El caballo no se ensañó; se limitó a mirarlo y a mover la cola…con la pezuña derecha golpeaba rítmicamente el polvo.

Yo desaparecí… antes de que mi padre intentara cruzar una lastimera mirada.

Esto ocurría en la  época de los caballos”…después vino la de las motocicletas.

A mi padre le tocó una “Guzzi” roja, delgada como mantis religiosa y con la palanquita de las marchas soldadas a la parte derecha del depósito del combustible. El primer día que la cogió, contra la opinión (“opinión” no es la palabra exacta: “negro presagio”) de la madre, ya tuvimos otra muestra del poder del “Espirituoso”.

Para afrontar el desafío, mi padre se había reconfortado con unos vasos de coñá. Y, en efecto, bajo el efecto del destilado, la bravura del cabeza de familia se multiplicaba por varios enteros.

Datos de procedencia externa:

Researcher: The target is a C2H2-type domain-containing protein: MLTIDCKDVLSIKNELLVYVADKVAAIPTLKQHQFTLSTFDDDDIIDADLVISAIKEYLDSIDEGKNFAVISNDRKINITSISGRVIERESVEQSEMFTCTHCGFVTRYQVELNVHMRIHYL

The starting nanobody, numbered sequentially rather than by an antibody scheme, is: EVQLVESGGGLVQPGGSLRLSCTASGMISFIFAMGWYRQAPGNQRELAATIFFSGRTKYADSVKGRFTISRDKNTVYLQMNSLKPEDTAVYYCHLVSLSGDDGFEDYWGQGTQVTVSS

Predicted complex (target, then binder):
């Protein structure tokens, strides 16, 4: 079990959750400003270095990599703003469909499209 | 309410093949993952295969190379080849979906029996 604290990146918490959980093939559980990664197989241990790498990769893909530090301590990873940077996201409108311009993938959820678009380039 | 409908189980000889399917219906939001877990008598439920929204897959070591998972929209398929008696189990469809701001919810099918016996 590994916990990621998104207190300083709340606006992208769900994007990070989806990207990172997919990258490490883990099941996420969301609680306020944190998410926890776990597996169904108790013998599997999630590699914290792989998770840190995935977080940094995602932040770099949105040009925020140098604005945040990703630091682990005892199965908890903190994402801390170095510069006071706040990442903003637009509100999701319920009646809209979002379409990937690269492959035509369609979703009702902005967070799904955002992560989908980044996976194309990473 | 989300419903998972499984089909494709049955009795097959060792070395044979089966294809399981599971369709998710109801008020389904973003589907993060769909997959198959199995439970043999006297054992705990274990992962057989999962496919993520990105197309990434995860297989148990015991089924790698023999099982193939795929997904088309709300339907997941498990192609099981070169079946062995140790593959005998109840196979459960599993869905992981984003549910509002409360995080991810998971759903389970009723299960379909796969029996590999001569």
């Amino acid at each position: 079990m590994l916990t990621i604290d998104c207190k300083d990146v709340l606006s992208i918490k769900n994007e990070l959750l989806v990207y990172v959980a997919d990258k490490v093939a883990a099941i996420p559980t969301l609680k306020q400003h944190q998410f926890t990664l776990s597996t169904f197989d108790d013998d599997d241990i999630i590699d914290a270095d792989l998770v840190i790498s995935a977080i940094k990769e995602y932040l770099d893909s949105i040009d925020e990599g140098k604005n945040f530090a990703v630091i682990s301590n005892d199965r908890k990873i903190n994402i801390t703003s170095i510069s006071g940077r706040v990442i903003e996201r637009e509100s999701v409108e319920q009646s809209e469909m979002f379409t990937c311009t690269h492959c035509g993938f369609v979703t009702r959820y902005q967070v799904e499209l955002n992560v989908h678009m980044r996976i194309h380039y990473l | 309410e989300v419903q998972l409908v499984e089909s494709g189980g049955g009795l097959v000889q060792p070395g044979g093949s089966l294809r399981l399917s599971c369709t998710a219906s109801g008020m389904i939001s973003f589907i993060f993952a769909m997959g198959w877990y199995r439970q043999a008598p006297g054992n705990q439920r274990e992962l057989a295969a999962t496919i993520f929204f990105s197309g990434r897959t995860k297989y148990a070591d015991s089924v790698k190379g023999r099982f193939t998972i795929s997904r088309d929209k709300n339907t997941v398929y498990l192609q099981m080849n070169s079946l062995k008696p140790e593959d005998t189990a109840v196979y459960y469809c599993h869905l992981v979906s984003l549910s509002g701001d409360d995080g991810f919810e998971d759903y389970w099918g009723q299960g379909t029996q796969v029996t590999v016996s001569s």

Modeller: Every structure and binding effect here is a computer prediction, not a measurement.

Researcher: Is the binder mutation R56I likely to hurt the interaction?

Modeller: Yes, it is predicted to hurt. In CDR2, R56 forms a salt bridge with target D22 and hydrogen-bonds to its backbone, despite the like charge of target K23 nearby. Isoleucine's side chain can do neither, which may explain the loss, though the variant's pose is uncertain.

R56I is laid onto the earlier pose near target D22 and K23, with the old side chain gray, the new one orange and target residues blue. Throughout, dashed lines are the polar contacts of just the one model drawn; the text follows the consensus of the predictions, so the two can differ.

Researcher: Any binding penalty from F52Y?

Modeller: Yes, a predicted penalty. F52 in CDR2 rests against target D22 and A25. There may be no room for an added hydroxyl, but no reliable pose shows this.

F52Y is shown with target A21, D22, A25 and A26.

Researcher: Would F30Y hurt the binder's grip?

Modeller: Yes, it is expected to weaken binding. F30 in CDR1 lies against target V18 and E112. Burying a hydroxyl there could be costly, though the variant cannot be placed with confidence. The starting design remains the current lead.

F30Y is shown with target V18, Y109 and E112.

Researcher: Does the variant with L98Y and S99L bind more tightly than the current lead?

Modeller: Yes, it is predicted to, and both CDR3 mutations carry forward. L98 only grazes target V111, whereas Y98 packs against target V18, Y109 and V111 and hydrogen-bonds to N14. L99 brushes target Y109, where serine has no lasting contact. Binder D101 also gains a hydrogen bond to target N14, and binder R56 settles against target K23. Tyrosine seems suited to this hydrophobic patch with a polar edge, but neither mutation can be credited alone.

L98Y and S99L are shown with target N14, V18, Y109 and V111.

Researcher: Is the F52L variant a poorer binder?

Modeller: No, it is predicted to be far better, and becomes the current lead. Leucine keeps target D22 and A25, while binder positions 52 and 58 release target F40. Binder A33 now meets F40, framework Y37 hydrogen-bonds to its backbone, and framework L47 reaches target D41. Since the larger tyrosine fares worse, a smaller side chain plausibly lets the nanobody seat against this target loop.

Sacó el velocípedo a la calle, lo enderezó sobre el caballete (¡¡), lo miró y lo remiró…¡le quitó el polvo! Y echó una mirada satisfecha a lo largo del callejón: ¡nadie lo veía!...Sólo yo…desde detrás de la persiana de la habitación que daba a la calle.

Bueno….arrancó la moto y desapareció.

Lo trajeron en un sidecar, la cara desollada, el uniforme hecho jirones y el tricornio  deconstruido sobre las rodillas. Mi madre (su mujer) lo miró y lo remiró…hizo la mueca característica.

--Si YA lo decía yo!  ¡Cualquier día me quedo viuda!

Pasarían algunos años hasta que se cumpliera la profecía.